Posted by Morgan Meis at 05:25 AM | Permalink

Comments

Dick is like the Stevie Wonder of literature: everybody steals from him.

Posted by: beajerry | Aug 16, 2007 8:37:12 AM

[He] felt repelled by the teaching machines. For the entire public school was geared to a task that went contrary to his grain: the school was not there to inform or educate, but to mold, and along severely limited lines. It was the link to their inherited culture, and it peddled that culture, in its entirety, to the young. It bent its pupils to it; perpetuation of the culture was the goal, and any special quirks in the children which might lead them in another direction had to be ironed out.

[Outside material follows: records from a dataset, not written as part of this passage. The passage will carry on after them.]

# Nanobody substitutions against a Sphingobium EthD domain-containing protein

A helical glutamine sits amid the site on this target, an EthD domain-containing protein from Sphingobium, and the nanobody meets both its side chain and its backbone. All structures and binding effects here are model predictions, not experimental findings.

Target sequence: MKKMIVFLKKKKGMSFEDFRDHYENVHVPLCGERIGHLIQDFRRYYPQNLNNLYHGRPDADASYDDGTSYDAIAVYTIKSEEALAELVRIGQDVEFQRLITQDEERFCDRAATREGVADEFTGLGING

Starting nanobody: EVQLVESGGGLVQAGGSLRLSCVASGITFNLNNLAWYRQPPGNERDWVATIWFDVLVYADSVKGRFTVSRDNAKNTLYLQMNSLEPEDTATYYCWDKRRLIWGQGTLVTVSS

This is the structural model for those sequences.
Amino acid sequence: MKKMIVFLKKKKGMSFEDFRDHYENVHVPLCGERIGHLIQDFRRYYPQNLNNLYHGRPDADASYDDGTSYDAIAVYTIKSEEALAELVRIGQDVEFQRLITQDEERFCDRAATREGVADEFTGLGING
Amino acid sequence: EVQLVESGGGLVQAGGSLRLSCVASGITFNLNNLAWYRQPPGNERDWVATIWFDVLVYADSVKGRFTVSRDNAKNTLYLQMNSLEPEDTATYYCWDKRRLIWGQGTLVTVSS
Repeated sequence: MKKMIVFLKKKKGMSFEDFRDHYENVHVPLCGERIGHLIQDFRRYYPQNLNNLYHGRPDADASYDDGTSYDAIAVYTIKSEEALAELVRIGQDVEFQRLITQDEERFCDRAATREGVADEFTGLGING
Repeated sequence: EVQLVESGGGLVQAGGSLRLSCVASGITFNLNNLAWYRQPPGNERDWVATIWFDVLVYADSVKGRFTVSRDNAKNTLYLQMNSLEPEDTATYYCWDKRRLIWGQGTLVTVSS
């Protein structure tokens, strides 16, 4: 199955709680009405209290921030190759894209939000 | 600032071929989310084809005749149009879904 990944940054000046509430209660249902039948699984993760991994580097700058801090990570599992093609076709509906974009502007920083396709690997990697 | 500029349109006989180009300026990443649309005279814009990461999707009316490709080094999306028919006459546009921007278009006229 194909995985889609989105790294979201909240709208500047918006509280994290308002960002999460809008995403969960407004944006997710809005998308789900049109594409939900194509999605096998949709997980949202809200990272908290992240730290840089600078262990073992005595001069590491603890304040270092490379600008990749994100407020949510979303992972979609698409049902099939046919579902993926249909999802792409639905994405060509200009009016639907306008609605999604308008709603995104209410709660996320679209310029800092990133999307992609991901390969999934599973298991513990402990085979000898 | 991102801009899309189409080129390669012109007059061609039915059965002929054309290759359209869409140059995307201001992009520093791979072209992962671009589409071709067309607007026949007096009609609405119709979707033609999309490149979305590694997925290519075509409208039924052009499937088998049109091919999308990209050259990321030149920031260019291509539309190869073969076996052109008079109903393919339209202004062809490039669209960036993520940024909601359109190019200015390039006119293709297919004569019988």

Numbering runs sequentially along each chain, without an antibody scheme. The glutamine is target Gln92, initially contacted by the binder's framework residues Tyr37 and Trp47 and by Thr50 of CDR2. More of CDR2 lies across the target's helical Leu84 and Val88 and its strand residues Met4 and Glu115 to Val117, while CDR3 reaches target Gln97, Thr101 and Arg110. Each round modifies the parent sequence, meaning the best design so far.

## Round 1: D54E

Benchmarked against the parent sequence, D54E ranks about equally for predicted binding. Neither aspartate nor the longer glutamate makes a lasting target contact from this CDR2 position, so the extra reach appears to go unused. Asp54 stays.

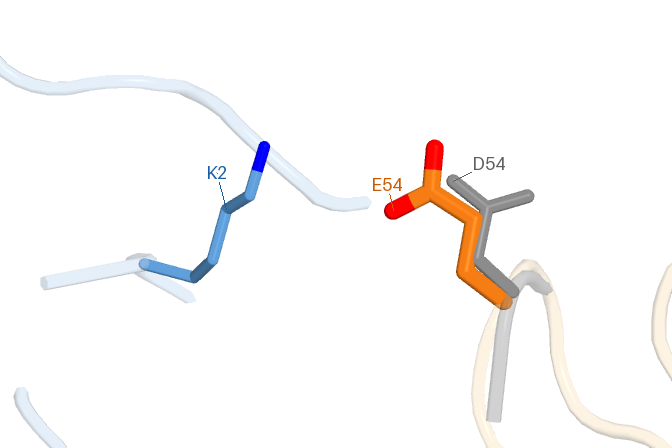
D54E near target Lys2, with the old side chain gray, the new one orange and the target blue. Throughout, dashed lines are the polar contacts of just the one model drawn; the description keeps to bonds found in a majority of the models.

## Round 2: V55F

That sounds pretty clear to me. Is it any wonder that the group of snobs who run the New Yorker, Gopnick chief among them, would try and do a cheap and easy take down of a man dead 25 years? If there's one thing that is not tolerated in this country it's a genuine subversive, and that's what PKD was. To attack his language is pointless though, and that's the weak spot in Gopnick's argument. You can't separate the ideas from the language used to convey those ideas. And as far as how PKD wrote, in great spurts, impelled by economic and familial pressures, well, that seems very petty coming from a writer who shuttles back and forth between New York and Paris and then passes off his diary scribbles about where he went and what he had to eat as revised, sculpted, tortured prose.